I love its simple silhouette, its durability, and its adaptability; how it transforms with me as my style transforms. As someone who is constantly anxious about misplacing things, I love how generously it can hold so many, or so few of my belongings, and how it does so in such a secure way with its signature turn-lock clasp. I especially appreciated how forgiving it was through my teen years when I would drop it on the ground, or scrape it against a boulder in the park while getting up to teenage antics with my friends. I love how it remains as forgiving as ever, even ten years into owning it.

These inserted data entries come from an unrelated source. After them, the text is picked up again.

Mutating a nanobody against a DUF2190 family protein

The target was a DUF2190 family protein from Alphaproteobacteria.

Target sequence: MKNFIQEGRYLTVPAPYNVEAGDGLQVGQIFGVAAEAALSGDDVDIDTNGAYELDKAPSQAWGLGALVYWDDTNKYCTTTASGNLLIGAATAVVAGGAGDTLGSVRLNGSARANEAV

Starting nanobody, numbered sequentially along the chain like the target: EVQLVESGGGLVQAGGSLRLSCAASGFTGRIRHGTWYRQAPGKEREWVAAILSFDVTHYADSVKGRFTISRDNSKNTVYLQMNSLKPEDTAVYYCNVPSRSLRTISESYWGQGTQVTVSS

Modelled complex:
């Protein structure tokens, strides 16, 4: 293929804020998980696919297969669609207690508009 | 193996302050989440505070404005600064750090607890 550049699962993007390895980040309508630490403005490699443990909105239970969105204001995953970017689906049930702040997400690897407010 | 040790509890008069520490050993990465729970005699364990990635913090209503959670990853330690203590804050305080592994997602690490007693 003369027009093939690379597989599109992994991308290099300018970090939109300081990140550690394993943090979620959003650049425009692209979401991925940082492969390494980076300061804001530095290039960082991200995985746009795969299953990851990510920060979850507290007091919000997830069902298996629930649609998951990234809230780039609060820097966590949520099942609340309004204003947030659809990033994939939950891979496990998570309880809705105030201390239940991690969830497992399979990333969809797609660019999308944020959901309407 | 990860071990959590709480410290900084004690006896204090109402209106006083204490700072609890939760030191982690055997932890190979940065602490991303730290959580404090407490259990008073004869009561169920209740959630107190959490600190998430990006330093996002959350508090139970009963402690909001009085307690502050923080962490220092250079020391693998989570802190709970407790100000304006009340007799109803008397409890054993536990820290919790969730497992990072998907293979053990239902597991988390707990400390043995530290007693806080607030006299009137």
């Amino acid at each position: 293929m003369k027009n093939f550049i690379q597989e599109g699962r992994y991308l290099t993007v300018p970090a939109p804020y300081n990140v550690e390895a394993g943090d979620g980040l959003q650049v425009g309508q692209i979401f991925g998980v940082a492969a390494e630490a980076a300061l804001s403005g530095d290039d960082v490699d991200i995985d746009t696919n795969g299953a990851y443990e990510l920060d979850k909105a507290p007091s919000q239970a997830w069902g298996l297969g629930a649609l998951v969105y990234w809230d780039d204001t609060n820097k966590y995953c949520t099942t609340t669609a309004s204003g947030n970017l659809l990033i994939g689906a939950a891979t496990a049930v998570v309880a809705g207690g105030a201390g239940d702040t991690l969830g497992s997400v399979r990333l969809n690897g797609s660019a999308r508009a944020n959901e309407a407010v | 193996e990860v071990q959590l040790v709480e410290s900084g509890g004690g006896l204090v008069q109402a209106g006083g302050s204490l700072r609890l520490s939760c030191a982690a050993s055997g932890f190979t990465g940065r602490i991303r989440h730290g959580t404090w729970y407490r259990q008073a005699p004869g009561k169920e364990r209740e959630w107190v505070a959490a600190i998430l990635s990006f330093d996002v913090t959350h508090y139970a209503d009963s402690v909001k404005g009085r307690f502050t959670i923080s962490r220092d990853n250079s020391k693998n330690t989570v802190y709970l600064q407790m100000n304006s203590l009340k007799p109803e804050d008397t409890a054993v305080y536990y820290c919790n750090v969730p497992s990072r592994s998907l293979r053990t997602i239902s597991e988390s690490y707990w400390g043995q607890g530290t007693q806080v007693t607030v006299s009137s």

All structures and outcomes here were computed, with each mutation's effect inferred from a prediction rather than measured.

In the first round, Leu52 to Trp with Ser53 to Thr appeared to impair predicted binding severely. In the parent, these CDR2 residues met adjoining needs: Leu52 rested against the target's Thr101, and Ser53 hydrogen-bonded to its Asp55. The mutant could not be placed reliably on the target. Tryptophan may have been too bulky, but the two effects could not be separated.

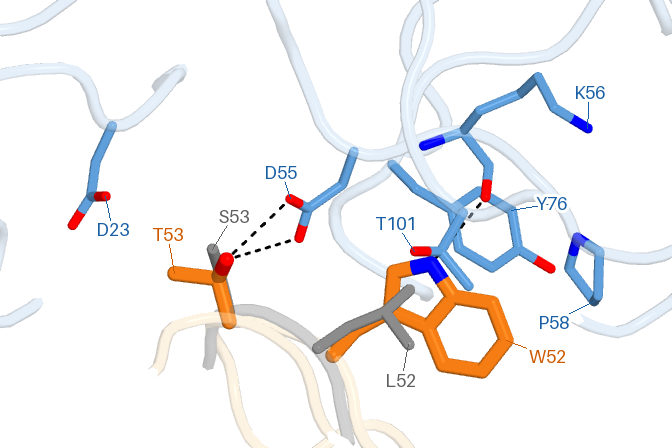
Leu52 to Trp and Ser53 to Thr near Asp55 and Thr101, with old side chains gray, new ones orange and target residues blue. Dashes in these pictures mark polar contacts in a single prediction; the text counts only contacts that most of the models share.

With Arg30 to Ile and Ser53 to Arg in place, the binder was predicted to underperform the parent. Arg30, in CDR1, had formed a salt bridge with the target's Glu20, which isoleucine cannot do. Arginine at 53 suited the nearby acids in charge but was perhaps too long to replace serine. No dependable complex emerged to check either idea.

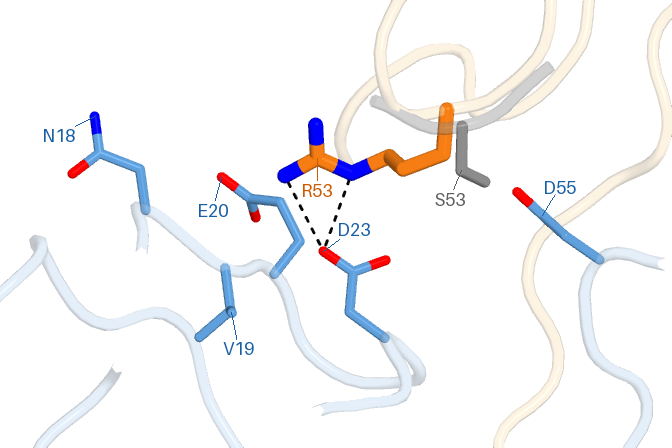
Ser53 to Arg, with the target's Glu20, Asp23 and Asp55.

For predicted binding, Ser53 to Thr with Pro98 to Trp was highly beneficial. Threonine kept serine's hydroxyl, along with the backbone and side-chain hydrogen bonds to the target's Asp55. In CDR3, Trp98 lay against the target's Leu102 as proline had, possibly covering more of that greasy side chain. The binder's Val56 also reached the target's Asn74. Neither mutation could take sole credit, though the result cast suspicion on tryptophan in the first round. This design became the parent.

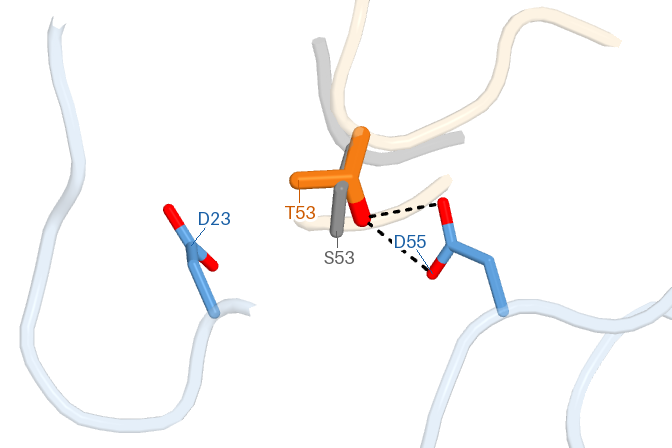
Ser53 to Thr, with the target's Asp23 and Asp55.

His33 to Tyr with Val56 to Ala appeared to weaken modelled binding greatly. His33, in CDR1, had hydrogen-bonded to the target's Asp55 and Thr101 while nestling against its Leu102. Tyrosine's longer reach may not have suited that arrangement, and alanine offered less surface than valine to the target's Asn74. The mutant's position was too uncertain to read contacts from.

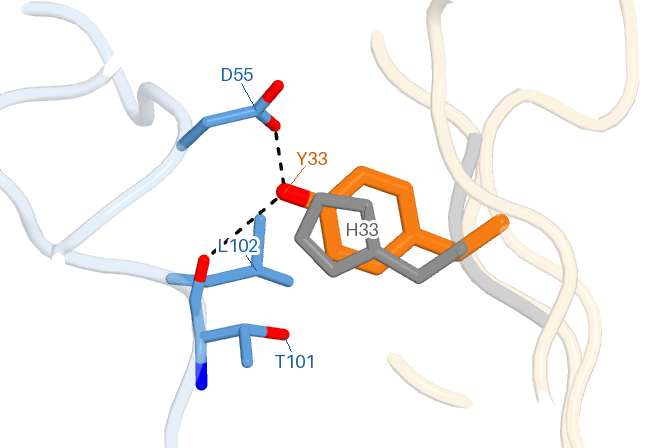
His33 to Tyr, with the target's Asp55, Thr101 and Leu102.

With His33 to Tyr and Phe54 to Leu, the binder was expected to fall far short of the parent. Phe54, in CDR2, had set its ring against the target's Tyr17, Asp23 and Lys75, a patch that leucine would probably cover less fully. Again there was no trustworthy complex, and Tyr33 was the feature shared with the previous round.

I love using this bag most in the fall. My go-to outfit is to pair the bag’s muted brown tone against opaque black tights, a flared mini skirt, a cropped cardigan, my tried and true sterling silver rings, and my dad’s old oversized denim Marlboro jacket, which features a worn-in brown leather collar. I love accessorizing with a soft, oversized scarf to shield against a breeze, or that can be tied loosely around the strap of the bag as a bonus accessory.

A Trusty Carryall

I always have some variation of a rusty red lipstick in my bag, something that I can spruce myself up with in a restaurant bathroom or on the subway, and I like a lip product that can be used as a blush too. I keep a small comb with me usually for the same reason; just in case I want to freshen up. And I always try to keep a pen in my bag. I learned that from my dad. You never know when you might need one.